しかしリハビリを続けていた2016年7月、今度は右ひじに骨折箇所がみつかり、再び右ひじにメスをいれることになってしまったのだ。
復帰の見通しがつかなくなり40人枠からも外されたバレット投手は、2017年にナショナルズとマイナー契約を結び直し、とにかく復帰だけを目指してリハビリ生活に明け暮れた。まさにゼロからのスタートだった。
ようやく実戦復帰できたのは、翌2018年のことだった。しかも復帰場所は、プロ入り間もない若手選手ばかりが集まる短期シーズンの1Aだった。リハビリ登板ならいざ知らず、メジャー経験者が所属するようなレベルではなかった。
そうした屈辱を跳ね返し、今シーズンは2Aに復帰し、シーズンを通してクローザーとして活躍。50試合に登板し、0勝2敗31セーブ、防御率2.75と、堂々の成績を残せるまでに復活していたのだ。
【ここからが本当のサバイバルレース】
今回のメジャー昇格で、ようやく40人枠にも復帰することになる。
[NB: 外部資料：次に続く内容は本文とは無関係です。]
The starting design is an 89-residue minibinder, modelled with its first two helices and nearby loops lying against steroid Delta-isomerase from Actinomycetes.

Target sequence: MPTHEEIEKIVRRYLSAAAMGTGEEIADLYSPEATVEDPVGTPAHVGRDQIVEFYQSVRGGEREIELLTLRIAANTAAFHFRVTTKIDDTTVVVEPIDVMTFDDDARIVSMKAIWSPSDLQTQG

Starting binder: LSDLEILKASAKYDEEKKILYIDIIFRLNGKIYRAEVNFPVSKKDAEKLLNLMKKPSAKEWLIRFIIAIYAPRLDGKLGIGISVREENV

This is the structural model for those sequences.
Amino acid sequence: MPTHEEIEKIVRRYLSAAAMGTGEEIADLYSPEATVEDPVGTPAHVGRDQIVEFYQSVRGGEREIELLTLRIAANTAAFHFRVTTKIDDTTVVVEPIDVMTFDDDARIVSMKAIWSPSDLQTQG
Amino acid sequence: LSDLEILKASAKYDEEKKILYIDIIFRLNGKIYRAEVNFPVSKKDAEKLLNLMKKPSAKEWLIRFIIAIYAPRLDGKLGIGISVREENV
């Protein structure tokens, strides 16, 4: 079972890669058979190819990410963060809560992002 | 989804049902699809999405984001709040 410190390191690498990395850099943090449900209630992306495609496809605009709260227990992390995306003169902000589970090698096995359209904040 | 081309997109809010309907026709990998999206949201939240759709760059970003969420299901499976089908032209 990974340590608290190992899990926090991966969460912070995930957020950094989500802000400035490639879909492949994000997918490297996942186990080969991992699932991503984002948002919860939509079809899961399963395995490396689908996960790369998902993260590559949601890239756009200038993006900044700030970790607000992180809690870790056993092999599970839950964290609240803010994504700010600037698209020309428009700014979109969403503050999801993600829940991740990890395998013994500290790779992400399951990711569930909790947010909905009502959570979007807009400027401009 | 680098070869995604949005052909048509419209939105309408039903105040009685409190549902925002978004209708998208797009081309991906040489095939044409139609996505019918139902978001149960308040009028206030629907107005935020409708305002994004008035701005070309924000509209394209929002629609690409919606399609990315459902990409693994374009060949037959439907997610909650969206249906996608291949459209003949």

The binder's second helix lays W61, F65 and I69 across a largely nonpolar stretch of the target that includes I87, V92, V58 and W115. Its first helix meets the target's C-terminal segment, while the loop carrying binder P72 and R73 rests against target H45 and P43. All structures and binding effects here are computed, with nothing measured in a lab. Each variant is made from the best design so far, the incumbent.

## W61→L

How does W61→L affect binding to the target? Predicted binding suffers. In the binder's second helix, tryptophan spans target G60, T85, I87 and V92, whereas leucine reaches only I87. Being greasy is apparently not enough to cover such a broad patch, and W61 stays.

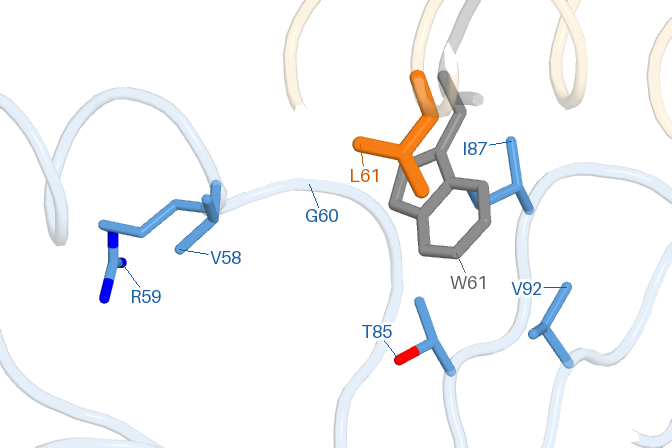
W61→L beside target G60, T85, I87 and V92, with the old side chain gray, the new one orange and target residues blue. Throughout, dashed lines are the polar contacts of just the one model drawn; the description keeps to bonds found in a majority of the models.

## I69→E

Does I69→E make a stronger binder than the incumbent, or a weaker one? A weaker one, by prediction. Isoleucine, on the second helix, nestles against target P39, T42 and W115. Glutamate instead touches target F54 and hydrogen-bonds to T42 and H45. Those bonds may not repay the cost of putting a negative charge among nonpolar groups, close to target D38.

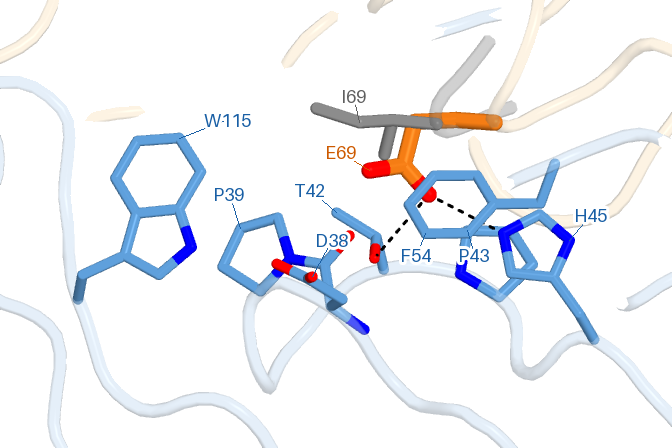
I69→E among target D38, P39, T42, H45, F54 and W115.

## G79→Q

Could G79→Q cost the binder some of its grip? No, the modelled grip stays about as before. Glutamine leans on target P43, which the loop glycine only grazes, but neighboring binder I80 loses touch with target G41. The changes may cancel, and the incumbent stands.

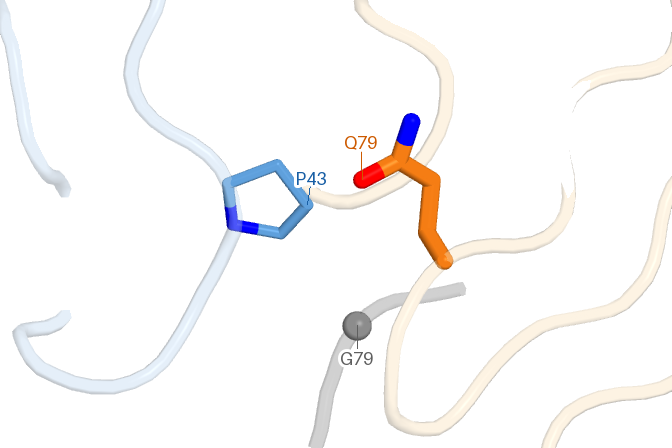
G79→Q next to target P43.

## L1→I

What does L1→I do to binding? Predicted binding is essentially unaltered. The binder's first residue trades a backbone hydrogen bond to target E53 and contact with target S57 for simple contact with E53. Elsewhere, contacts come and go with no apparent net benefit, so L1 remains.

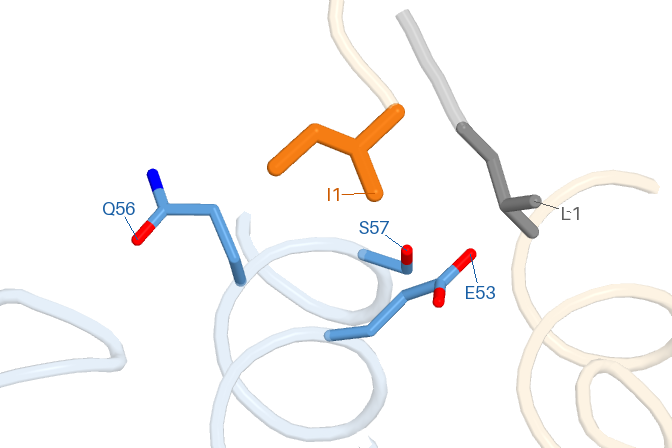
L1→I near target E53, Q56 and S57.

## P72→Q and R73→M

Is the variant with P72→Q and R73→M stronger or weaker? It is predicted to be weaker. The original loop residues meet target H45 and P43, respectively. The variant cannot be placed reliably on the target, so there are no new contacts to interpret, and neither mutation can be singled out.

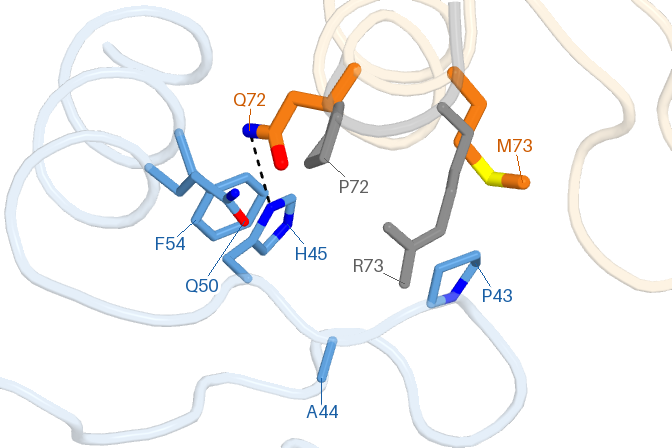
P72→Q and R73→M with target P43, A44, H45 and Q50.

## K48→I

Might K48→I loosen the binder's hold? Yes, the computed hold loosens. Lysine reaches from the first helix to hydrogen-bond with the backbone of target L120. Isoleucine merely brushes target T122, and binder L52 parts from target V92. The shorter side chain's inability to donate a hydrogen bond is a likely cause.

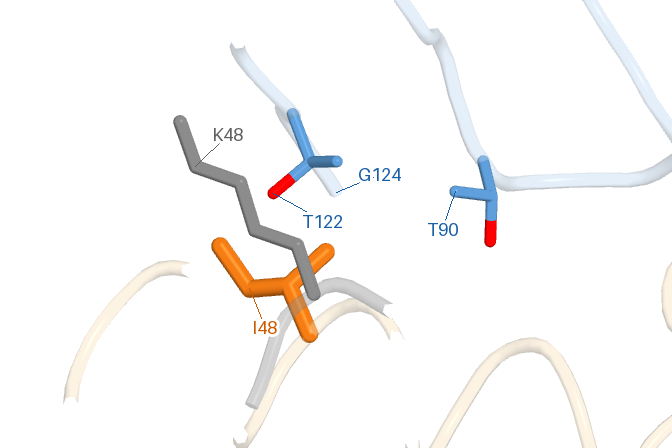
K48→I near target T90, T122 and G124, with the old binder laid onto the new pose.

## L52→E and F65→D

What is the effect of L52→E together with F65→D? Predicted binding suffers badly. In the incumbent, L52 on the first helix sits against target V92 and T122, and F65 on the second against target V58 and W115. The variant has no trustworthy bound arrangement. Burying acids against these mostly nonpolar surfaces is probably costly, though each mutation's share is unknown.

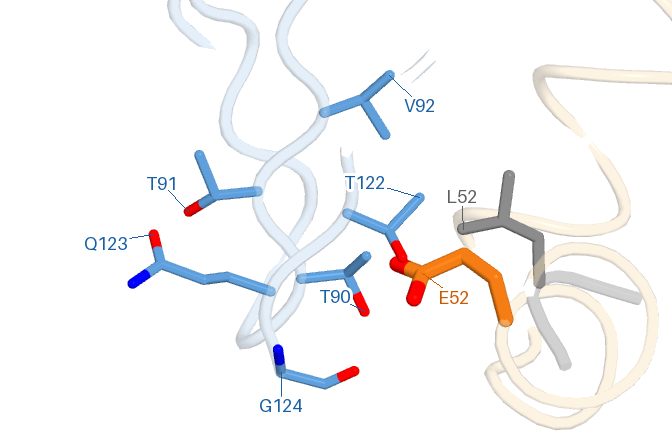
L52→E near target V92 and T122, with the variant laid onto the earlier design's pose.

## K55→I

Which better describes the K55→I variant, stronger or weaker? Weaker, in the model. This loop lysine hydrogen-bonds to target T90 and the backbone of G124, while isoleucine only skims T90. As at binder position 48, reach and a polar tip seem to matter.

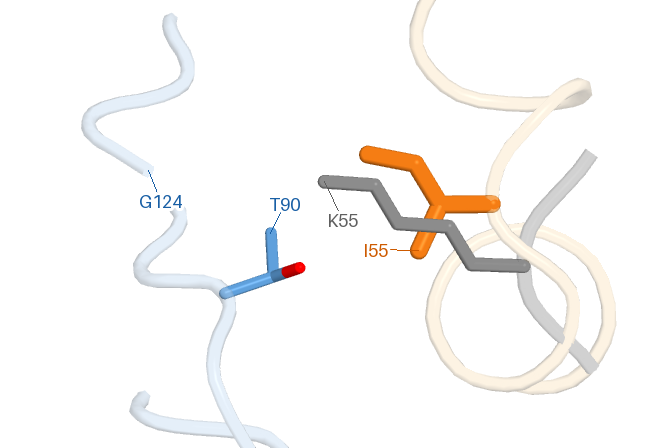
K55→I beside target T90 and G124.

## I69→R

だが今回の昇格は、あくまで9月1日以降のロースター枠拡大に伴う優遇措置でしかない。本当の意味でメジャーに復帰できた訳ではない。
現在熾烈なワイルドカード争いを続けるナショナルズは、毎試合負けられない戦いを続けている。もちろんバレット投手に試験登板を与えられる余裕はないだろう。いずれにせよ与えられた登板機会は、常に結果が求められる状況に変わりはない。
このまま40人枠に残れるか、それともシーズン後に再び外されるかは、すべて残り1ヶ月間でのバレット投手の投球にかかっている。
セネターズ同様に、バレット投手の幸運を祈りたい。